The creation, use or import of a patent pharmaceutical product or patented medical device shall not be deemed an infringement if it provides information necessary for regulatory examination and approval, and the creation and import of the patent pharmaceutical product or patented medical device is solely for that purpose (Article 69).
Modifications to the Compulsory License System
Article 50 states that for the purpose of public health, the Patent Administration Department under the State Council may grant a compulsory license to make a patented pharmaceutical product and to export it to the relevant country or region that satisfies the provisions of relevant international treaties entered into by China.

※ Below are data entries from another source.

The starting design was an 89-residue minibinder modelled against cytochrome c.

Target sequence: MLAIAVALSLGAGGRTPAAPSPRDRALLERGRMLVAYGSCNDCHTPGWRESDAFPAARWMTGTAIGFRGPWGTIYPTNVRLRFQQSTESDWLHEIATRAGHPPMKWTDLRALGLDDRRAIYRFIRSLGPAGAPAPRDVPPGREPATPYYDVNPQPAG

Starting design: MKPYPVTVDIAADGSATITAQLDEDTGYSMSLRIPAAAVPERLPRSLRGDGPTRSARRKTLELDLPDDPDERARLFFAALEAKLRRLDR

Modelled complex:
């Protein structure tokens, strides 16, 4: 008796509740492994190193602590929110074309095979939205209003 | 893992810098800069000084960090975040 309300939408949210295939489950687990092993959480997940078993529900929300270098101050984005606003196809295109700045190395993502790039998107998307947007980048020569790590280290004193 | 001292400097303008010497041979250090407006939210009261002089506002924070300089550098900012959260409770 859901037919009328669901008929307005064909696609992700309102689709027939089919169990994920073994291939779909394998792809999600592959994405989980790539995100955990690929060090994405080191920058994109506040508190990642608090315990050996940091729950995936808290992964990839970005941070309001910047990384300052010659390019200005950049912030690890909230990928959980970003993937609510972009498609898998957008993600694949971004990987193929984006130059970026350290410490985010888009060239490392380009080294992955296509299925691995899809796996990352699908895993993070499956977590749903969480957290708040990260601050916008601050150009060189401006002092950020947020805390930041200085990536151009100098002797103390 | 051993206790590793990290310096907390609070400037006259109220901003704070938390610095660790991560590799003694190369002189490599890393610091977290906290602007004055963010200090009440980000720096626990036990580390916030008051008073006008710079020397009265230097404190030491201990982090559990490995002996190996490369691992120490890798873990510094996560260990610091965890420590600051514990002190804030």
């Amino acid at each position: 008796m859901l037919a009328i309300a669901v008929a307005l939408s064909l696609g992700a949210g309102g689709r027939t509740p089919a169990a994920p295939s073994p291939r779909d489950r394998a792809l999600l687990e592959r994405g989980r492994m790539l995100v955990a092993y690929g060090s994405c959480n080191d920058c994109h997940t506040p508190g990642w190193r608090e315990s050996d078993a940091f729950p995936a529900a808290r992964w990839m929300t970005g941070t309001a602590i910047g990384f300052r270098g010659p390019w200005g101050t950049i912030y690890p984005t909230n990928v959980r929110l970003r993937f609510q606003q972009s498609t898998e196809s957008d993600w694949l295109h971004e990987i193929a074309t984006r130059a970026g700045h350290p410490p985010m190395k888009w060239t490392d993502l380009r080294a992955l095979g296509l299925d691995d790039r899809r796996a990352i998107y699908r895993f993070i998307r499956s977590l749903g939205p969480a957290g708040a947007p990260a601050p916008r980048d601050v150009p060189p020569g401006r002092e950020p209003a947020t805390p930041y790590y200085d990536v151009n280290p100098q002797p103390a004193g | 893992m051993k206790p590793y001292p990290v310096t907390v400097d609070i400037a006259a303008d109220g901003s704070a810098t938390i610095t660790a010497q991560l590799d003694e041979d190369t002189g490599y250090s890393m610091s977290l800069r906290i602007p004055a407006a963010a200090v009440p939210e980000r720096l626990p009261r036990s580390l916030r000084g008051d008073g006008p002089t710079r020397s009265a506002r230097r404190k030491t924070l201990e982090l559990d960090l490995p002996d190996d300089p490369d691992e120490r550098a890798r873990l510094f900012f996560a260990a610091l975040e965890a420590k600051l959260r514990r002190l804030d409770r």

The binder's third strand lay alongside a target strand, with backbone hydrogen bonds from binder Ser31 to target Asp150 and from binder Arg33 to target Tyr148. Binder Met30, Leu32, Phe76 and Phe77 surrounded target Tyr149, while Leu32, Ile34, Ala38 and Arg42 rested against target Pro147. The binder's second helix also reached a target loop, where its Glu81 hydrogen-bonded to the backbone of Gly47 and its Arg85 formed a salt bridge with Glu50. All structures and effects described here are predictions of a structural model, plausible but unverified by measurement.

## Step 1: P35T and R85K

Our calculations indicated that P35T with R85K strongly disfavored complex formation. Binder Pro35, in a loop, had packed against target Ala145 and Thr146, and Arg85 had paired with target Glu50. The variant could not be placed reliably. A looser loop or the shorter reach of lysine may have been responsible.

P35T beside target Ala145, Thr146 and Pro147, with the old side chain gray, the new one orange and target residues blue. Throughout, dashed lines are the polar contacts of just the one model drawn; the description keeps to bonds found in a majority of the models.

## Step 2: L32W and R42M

Article 52 involves the compulsory license related to semiconductor technology, requiring that its exploitation be limited to the purpose of public interest and the conditions provided in Article 48(2) of this law (which relates to anti-monopoly conduct).

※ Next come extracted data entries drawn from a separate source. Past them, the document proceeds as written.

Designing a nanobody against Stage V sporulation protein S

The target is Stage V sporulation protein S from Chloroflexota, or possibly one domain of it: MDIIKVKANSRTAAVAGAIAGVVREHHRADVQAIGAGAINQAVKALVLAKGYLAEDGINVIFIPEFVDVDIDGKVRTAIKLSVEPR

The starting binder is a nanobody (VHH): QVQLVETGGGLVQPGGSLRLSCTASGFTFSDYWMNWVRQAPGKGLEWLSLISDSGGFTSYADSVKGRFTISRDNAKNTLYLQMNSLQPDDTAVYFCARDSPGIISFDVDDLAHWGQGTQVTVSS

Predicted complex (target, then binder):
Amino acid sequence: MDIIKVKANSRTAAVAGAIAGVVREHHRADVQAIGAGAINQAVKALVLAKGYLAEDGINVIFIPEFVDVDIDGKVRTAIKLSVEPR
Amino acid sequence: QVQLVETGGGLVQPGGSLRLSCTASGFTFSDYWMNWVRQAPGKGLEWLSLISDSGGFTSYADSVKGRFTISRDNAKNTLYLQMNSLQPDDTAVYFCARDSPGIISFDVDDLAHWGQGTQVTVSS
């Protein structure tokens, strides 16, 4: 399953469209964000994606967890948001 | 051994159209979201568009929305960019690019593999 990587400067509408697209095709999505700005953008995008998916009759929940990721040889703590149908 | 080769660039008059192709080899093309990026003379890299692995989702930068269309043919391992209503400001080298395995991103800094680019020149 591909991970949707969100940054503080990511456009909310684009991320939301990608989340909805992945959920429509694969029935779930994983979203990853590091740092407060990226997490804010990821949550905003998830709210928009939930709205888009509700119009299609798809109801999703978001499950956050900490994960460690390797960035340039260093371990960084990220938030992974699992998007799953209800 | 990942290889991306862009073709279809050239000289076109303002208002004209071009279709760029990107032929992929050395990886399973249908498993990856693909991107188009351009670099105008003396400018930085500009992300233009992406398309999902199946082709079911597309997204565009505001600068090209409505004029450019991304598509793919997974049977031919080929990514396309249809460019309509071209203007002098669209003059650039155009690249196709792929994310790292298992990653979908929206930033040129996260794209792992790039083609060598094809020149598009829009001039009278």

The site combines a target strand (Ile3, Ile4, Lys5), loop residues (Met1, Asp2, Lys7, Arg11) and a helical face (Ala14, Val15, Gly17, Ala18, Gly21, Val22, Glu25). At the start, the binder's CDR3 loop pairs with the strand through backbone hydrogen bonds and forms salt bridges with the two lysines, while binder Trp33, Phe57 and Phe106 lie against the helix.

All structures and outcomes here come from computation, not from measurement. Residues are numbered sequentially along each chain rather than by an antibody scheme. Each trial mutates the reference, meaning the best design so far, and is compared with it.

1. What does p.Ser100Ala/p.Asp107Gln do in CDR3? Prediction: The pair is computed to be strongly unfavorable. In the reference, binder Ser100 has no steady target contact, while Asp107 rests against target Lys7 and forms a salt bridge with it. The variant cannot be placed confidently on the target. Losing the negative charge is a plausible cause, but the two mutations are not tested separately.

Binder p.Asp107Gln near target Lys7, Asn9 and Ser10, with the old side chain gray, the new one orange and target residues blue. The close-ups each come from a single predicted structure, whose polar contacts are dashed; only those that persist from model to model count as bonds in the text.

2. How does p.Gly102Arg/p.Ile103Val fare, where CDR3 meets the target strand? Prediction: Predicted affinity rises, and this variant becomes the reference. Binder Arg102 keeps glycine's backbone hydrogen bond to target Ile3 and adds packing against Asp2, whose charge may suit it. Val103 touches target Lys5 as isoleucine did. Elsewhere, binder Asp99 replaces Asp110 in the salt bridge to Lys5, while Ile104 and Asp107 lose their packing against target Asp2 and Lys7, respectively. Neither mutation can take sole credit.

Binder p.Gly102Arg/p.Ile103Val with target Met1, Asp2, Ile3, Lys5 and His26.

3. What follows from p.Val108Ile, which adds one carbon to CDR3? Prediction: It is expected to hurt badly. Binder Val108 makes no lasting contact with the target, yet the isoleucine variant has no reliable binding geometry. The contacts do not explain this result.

Article 53 provides that the exploitation of compulsory license shall be mainly for the purpose of supplying the domestic market.
Cancellation of Designation of Foreign-Related Agency
Pursuant to the provisions of the current Patent Law, if a foreigner, foreign enterprise or any other foreign organisation without any habitual residence or business place in China intends to file a patent application or handle patent affairs in China, it shall entrust a patent agency designated by the patent administrative organ under the State Council (a foreign-related agency) to deal with such matters, according to Article 19. But the New Law modifies the patent agency as designated by the patent administrative department of the State Council to the lawfully established patent agency which cancels provisions on the designation of the so-called foreign-related agency.
The New Law is intended to strengthen patent protections in China and to enhance economic development. The Implementation Regulation of the Patent Law are expected to be released in the future, and will be covered in future China Law Alerts.